In a working-class pub in Lennoxtown this week, 420 miles from London, several men with considerable expertise in the construction of buildings were joined by a former firefighter. As they discussed the implications of their gathered intelligence of the Grenfell fire, gleaned by close reading of the reports, their sorrow turned to anger and a dawning realisation that these lost lives were the collateral damage from an insidious philosophy and credo that has never properly been challenged.

It’s why the demonisation of Jeremy Corbyn has been an intense and a crazed thing: they know that he has the measure of them.

In Scotland we fondly delude ourselves that the patterns of unearned privilege and the gospel of Help Thyself which holds sway in corporate and political England simply doesn’t exist here.

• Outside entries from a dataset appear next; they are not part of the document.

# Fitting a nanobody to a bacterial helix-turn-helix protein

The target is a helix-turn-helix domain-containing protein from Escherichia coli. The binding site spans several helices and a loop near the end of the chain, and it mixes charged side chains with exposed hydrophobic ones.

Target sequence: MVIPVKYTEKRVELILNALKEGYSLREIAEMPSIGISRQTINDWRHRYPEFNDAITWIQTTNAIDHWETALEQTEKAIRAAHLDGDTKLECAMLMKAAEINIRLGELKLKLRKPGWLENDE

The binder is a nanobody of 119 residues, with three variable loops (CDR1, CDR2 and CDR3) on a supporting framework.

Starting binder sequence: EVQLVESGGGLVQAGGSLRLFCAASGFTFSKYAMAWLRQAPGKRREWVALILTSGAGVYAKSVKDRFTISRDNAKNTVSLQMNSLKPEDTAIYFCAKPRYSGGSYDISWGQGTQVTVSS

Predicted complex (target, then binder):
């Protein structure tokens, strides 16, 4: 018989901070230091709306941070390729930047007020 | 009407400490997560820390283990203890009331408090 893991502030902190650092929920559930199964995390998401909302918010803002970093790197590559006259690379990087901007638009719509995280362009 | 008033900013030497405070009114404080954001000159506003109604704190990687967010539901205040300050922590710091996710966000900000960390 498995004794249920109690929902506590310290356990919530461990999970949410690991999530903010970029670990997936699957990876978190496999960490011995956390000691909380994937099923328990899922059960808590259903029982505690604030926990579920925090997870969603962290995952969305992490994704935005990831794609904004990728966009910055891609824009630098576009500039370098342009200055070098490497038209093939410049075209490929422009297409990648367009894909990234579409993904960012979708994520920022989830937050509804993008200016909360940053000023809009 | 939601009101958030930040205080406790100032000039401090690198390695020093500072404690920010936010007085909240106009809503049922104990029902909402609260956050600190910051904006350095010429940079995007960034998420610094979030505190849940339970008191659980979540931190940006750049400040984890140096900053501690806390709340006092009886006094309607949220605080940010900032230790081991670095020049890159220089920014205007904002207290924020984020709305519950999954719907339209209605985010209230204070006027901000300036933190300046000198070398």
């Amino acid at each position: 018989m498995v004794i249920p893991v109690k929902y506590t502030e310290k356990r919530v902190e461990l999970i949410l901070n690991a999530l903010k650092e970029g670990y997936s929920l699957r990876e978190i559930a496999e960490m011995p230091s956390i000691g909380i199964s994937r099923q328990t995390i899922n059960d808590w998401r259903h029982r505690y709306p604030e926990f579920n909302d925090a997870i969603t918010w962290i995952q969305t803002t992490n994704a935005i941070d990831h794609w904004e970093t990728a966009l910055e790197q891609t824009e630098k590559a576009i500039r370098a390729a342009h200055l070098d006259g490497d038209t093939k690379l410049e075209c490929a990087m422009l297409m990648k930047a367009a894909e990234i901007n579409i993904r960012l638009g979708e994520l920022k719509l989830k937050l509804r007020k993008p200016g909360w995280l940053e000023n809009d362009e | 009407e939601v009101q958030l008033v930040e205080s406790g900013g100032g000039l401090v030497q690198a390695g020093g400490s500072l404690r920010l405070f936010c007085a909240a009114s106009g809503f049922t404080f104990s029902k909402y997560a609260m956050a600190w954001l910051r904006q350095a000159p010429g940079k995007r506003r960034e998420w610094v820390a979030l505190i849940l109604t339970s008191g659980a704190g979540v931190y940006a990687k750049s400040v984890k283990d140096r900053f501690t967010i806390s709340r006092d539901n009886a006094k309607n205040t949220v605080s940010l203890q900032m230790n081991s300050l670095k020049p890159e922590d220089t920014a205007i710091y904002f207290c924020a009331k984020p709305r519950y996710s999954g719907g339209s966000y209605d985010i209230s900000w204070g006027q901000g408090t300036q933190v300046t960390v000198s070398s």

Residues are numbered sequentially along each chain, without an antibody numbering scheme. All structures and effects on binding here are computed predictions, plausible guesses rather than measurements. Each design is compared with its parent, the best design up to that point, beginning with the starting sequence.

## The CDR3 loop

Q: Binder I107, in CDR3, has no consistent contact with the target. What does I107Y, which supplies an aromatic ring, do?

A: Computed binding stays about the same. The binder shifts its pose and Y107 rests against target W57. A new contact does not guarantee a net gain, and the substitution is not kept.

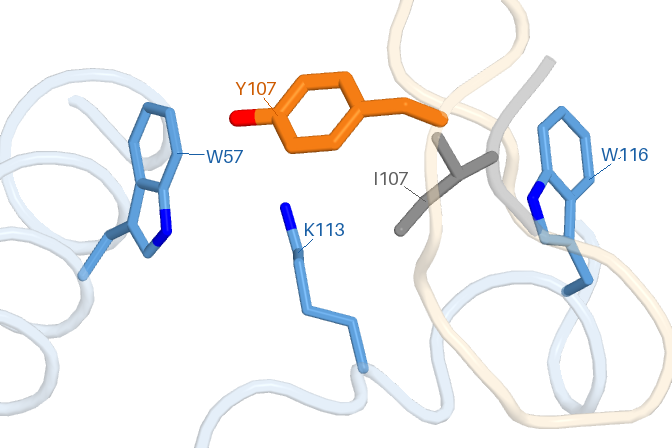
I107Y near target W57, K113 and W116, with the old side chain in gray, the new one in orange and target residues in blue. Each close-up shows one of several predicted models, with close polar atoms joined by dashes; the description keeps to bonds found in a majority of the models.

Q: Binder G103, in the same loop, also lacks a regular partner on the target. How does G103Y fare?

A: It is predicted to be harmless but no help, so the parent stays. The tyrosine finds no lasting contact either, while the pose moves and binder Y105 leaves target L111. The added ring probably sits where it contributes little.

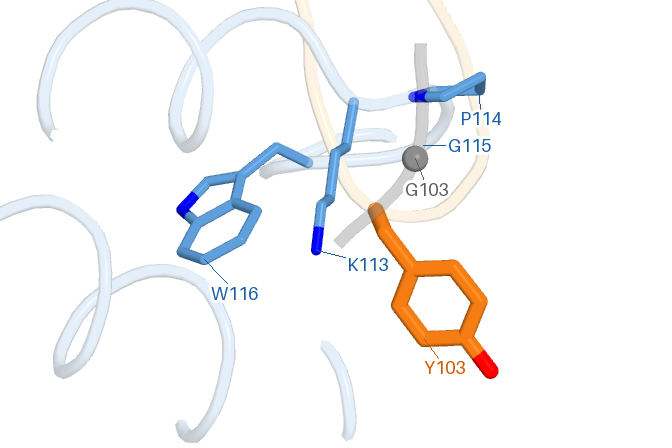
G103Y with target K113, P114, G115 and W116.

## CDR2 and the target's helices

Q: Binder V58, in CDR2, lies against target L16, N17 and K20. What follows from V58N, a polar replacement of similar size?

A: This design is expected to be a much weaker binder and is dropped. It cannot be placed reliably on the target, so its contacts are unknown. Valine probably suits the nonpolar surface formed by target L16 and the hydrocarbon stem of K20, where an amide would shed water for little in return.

Despite the false and contrived recovery of the Conservatives in Scotland this is a much more enlightened and progressive country, isn’t it? Aye, right.

We have witnessed the same forces at work in assorted mining disasters over many decades and in the scandal of the workers struck down by asbestosis and the wicked delaying tactics deployed to limit and avoid proper compensation. We have been told about the way we have allowed broken men in the notorious Bellgrove Hotel to be treated like animals for private gain.

We see it in the scandal of trafficking in places like Govanhill. Despite 18 years of devolved, unbroken left-wing government in Scotland membership of our senior judiciary and the highest offices of our civil service is still largely an old boys' network born of unearned privilege. More than half the country is still owned by 500 or so private individuals. Absolutely nothing is different in Scotland. And those scattered baubles that make us think we are different – free tuition, care for the elderly, baby boxes – have done nothing to improve the lot of the most vulnerable and needy people in this country.